---------- Data
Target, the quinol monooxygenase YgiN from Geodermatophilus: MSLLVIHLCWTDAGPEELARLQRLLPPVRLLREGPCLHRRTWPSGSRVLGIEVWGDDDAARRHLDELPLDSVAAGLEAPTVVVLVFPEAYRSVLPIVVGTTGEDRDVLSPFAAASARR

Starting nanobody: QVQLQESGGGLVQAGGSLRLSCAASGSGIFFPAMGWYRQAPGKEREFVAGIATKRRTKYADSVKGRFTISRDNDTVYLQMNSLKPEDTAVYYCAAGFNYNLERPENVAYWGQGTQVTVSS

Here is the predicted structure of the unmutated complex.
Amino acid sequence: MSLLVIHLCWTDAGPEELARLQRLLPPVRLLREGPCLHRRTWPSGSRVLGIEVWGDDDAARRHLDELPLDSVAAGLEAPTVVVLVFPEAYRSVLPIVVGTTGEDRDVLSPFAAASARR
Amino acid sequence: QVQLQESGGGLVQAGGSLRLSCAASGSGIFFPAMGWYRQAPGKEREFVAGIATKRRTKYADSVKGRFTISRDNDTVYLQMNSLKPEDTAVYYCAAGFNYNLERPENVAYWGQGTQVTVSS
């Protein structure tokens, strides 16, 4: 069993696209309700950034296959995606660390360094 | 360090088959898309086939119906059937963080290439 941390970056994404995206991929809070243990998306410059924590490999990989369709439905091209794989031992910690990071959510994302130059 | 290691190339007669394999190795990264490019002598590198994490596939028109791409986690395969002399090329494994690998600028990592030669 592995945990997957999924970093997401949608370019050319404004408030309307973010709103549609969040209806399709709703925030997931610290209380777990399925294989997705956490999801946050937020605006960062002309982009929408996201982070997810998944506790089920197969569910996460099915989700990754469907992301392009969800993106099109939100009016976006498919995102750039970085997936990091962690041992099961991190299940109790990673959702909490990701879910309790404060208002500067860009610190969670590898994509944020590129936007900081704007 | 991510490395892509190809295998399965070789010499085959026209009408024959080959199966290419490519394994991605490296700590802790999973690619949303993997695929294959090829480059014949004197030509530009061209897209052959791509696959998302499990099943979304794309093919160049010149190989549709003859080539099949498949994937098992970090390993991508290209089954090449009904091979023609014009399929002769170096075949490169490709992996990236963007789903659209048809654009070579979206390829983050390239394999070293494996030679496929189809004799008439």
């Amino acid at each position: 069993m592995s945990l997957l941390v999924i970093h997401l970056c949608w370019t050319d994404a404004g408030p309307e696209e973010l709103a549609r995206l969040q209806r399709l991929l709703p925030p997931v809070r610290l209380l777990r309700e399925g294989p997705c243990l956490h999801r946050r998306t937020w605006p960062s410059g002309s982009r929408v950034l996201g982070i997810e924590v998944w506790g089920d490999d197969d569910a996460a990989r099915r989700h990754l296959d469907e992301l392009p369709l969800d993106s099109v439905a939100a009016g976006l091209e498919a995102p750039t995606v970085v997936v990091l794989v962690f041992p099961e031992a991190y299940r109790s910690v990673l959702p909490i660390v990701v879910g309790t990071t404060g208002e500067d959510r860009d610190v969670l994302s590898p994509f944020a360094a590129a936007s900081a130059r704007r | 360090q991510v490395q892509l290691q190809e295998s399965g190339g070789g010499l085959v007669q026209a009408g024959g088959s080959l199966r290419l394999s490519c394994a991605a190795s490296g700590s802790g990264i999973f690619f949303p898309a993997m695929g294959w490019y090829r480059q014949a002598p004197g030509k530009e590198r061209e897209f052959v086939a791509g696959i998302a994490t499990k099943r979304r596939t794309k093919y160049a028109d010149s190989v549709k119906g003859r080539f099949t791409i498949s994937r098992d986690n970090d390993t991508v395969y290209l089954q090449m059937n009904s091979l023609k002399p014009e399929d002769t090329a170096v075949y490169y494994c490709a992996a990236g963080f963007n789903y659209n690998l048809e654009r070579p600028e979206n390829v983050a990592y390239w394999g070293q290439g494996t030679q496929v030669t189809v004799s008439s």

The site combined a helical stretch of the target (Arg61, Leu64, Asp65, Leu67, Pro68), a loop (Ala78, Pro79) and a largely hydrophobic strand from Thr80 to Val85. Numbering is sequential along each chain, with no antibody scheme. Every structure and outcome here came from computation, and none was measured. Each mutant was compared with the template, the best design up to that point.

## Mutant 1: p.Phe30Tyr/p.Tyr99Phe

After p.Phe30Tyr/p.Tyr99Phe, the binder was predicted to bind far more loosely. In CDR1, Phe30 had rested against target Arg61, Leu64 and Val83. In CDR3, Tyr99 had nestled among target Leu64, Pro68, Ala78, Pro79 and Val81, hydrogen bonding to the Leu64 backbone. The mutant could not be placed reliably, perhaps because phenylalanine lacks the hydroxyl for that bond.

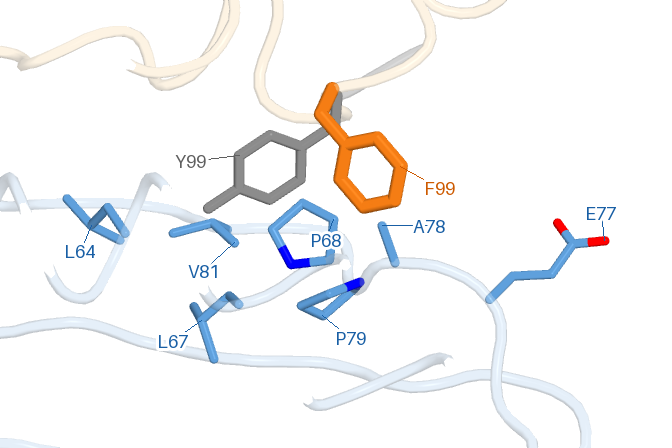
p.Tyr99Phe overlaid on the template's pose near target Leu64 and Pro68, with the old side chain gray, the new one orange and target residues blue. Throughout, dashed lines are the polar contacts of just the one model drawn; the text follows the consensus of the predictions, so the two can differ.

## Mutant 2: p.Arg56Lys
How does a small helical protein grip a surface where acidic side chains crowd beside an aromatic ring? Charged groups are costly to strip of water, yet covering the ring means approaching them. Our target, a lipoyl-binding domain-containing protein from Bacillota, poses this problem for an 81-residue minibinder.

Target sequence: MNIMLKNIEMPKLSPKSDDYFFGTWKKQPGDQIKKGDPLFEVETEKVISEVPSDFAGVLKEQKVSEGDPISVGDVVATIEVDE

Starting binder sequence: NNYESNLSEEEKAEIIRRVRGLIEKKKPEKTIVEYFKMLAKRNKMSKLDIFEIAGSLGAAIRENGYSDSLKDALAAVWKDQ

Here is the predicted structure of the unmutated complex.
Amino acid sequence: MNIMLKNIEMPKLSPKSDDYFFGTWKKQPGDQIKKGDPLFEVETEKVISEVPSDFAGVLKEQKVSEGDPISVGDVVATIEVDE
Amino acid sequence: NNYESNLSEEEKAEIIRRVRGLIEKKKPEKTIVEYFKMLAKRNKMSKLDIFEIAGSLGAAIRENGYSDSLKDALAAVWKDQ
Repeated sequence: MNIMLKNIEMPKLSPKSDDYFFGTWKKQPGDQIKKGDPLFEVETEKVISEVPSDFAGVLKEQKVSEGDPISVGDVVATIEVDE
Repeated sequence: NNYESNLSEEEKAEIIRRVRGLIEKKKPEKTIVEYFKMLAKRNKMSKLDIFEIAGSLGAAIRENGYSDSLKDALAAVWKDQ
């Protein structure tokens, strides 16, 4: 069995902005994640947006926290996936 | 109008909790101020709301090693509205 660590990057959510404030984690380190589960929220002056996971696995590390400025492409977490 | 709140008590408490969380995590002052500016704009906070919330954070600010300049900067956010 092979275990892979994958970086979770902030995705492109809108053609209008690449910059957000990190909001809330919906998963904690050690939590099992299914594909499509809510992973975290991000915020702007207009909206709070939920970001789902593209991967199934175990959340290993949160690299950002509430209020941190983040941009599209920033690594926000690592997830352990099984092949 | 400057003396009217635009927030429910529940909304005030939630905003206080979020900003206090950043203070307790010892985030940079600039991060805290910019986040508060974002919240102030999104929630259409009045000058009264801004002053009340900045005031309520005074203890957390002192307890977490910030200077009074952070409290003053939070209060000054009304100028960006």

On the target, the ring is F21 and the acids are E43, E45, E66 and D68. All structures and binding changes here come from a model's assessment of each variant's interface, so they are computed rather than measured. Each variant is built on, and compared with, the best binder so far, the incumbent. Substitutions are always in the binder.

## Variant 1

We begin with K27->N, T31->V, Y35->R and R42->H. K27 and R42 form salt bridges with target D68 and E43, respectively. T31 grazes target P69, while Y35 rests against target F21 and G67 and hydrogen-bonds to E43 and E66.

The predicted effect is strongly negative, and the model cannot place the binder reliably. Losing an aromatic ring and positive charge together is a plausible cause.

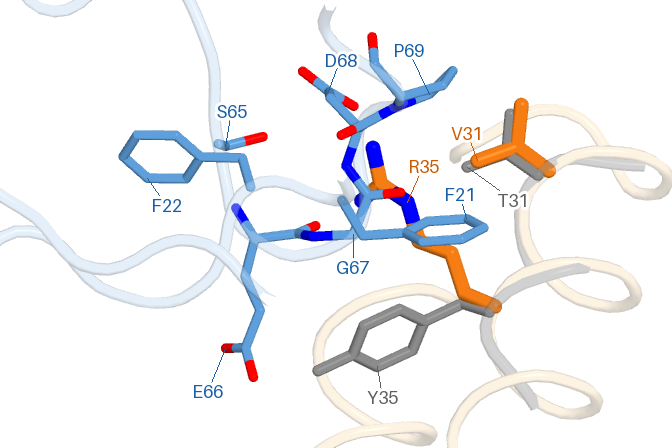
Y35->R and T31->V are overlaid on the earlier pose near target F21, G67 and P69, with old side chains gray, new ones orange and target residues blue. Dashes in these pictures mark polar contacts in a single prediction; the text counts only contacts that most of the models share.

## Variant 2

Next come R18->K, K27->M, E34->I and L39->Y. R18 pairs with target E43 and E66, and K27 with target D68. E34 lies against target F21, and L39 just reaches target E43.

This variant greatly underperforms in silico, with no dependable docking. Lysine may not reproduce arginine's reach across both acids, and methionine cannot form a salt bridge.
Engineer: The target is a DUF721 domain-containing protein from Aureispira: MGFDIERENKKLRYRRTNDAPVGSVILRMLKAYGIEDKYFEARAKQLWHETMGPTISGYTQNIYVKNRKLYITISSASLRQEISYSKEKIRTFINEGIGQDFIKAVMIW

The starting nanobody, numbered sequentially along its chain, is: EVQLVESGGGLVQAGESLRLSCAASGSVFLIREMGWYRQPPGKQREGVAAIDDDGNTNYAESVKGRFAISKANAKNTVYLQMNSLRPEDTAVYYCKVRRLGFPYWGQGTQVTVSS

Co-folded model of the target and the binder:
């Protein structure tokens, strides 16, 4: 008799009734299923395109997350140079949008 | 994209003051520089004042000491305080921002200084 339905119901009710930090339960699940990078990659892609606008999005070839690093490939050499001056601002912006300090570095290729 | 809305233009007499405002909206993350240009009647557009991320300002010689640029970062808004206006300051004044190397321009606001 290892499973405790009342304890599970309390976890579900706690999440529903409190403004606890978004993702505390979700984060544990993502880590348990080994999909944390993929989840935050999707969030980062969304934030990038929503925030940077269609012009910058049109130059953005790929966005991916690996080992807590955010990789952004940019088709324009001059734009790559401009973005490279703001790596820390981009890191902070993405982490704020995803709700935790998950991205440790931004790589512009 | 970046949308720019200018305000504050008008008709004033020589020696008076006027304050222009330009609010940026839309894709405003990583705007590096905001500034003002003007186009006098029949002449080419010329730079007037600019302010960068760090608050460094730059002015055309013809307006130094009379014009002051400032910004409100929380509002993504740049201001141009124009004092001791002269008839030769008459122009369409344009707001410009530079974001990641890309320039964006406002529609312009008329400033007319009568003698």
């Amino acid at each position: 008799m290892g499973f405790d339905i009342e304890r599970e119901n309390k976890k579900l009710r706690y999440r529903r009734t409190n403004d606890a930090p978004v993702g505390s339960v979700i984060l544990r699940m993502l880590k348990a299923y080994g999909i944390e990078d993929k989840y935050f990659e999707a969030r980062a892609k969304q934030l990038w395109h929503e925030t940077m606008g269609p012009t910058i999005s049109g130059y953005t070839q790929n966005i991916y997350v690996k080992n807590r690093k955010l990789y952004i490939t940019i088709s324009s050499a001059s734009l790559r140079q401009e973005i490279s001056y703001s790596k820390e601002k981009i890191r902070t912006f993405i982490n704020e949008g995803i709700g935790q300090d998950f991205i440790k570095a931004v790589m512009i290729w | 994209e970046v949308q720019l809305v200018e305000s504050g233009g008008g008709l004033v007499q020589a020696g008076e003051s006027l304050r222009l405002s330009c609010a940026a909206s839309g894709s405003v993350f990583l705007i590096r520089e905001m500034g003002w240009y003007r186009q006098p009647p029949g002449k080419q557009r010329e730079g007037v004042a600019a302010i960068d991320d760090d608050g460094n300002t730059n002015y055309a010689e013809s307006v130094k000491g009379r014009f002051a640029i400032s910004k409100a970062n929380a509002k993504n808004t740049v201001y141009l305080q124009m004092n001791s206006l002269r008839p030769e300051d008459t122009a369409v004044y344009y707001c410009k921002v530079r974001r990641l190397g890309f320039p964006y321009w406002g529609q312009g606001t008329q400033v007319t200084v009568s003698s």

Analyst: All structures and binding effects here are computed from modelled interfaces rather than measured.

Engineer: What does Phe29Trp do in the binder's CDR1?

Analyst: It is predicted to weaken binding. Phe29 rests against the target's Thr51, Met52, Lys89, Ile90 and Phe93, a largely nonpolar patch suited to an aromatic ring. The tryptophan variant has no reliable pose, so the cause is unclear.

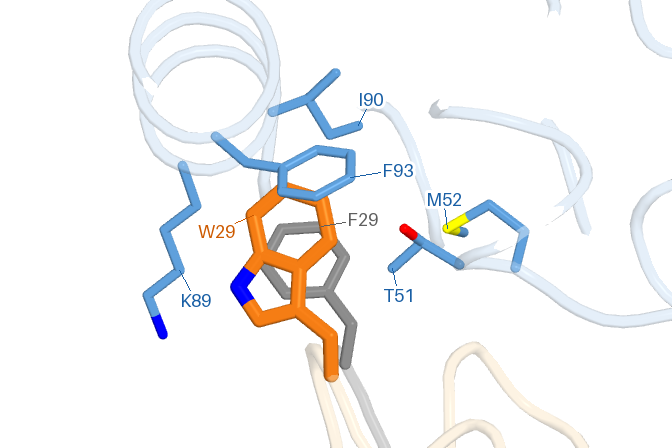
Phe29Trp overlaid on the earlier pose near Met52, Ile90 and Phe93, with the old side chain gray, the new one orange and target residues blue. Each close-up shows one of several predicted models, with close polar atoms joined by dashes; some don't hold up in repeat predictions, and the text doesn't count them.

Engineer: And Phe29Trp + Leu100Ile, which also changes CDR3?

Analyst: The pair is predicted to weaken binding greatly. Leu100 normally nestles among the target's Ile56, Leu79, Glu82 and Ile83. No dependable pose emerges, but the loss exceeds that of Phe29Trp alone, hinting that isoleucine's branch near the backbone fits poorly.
--------------------
---------- Data
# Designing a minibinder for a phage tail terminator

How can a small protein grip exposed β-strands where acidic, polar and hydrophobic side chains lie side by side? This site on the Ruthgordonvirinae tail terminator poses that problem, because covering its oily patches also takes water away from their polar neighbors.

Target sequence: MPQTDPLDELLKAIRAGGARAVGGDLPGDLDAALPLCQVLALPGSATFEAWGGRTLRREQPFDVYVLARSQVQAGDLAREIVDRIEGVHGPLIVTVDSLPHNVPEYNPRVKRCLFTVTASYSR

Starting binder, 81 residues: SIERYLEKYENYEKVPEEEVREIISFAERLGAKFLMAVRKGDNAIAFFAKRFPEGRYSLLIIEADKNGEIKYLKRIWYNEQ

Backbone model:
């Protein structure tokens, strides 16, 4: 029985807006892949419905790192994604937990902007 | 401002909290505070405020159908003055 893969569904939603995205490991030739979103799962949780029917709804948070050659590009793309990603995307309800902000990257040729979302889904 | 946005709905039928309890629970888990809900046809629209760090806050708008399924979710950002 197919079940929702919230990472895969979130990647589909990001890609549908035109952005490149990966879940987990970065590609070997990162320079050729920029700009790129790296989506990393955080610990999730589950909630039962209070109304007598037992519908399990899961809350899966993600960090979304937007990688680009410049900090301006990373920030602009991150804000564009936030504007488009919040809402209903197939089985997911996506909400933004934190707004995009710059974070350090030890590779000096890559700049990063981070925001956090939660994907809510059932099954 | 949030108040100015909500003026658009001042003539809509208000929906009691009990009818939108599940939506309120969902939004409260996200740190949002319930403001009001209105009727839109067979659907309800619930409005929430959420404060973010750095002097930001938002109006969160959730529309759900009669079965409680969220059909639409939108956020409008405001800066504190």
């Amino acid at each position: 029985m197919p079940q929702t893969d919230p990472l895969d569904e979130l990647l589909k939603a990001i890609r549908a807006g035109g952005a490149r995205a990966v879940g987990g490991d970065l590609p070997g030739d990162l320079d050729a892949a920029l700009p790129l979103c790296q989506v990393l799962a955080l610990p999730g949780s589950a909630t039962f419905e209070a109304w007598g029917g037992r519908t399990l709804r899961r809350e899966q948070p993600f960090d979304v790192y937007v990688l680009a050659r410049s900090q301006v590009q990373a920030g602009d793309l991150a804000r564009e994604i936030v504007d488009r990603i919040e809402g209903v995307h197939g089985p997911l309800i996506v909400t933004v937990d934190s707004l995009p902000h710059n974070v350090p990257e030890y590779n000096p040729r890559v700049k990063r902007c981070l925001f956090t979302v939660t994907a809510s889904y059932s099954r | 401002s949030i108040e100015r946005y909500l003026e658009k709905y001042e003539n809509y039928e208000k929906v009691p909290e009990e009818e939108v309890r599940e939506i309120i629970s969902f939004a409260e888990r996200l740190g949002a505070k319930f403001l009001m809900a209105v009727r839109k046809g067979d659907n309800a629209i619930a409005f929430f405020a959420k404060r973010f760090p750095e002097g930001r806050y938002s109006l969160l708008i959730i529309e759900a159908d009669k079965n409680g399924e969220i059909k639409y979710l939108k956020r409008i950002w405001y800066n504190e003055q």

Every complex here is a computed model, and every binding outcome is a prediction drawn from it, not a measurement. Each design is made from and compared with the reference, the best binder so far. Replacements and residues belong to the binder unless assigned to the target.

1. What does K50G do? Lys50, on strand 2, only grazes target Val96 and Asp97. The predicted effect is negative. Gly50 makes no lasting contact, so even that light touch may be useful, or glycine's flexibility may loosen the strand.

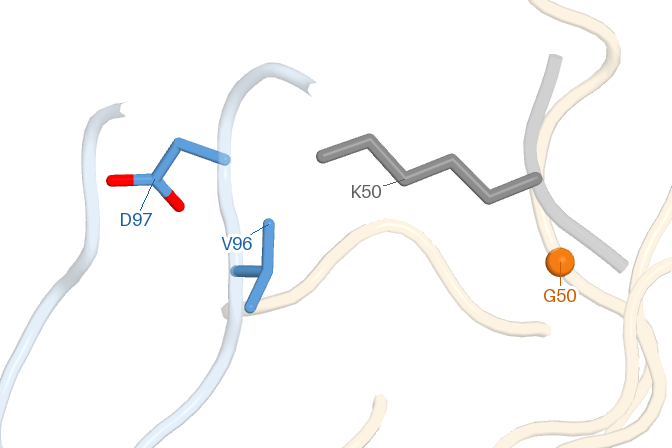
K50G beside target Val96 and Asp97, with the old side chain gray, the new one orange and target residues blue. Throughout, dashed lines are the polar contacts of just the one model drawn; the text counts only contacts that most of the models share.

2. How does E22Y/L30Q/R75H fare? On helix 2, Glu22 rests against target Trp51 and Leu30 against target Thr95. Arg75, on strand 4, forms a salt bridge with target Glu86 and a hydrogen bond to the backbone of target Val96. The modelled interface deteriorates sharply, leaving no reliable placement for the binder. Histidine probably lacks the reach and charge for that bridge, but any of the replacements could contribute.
--------------------
---------- Data
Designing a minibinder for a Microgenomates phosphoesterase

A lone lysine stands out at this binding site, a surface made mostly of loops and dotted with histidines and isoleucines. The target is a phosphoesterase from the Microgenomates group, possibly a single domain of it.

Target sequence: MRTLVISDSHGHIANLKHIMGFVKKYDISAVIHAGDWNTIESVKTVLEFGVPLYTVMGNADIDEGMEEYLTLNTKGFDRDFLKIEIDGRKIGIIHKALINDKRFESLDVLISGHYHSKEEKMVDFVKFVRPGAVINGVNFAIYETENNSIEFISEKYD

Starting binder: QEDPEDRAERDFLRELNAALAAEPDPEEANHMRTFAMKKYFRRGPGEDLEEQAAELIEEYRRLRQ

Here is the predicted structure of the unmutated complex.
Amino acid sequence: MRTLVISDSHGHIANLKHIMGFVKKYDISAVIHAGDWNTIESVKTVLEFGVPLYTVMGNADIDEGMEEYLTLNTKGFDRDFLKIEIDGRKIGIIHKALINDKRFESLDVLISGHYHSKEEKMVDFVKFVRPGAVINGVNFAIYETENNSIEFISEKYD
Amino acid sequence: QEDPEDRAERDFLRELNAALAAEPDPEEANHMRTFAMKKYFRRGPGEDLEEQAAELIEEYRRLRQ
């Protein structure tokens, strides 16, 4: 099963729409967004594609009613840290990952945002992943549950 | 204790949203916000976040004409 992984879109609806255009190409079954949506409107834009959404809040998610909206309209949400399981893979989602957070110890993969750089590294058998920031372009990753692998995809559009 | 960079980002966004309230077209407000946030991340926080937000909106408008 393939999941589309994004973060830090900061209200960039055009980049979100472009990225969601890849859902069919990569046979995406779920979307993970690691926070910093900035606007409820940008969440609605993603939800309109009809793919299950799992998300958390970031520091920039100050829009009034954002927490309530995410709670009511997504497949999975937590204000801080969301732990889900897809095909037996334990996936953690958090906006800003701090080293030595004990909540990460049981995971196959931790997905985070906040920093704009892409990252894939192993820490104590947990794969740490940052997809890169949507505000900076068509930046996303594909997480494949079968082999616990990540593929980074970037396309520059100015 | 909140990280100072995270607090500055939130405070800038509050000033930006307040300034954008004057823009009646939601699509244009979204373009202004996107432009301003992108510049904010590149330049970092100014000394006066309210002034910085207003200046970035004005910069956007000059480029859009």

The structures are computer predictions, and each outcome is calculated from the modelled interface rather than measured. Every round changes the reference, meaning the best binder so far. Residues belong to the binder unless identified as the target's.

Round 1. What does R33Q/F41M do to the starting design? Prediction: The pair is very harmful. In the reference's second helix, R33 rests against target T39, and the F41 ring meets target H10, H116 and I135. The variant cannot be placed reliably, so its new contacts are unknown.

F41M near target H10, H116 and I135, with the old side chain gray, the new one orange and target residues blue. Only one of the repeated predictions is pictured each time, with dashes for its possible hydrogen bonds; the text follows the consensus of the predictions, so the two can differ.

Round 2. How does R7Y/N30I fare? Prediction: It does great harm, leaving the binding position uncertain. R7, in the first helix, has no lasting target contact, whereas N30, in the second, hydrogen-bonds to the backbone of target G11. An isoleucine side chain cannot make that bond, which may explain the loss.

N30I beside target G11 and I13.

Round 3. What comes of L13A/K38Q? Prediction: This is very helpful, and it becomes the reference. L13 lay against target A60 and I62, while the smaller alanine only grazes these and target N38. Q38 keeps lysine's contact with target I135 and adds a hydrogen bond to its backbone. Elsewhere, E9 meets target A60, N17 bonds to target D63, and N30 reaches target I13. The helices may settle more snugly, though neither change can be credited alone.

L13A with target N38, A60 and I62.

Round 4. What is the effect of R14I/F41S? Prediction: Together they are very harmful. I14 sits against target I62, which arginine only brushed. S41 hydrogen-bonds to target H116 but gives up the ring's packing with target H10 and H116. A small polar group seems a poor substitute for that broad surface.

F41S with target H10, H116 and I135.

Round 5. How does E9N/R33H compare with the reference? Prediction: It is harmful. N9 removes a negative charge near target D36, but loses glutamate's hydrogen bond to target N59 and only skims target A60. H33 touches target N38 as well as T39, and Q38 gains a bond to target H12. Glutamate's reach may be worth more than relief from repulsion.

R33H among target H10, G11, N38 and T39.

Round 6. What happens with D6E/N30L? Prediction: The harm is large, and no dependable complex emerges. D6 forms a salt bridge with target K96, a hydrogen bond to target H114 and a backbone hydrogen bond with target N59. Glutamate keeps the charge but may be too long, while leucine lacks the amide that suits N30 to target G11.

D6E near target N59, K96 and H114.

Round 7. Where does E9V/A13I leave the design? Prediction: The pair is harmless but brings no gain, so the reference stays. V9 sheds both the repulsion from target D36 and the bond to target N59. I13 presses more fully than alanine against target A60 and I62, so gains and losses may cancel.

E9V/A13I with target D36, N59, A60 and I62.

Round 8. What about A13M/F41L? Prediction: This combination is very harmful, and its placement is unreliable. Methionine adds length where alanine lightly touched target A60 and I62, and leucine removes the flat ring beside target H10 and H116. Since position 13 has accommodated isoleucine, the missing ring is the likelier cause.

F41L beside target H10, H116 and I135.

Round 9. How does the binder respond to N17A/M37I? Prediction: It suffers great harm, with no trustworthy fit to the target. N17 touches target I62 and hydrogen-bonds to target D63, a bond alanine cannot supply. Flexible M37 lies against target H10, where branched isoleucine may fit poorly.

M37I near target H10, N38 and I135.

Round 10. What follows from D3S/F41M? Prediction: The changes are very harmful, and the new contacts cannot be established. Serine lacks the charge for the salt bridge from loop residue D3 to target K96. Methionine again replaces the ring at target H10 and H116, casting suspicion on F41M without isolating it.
--------------------
Each line that includes the string "nanobody" should be copied from the data.

## Exercise answer
Starting nanobody: QVQLQESGGGLVQAGGSLRLSCAASGSGIFFPAMGWYRQAPGKEREFVAGIATKRRTKYADSVKGRFTISRDNDTVYLQMNSLKPEDTAVYYCAAGFNYNLERPENVAYWGQGTQVTVSS
The starting nanobody, numbered sequentially along its chain, is: EVQLVESGGGLVQAGESLRLSCAASGSVFLIREMGWYRQPPGKQREGVAAIDDDGNTNYAESVKGRFAISKANAKNTVYLQMNSLRPEDTAVYYCKVRRLGFPYWGQGTQVTVSS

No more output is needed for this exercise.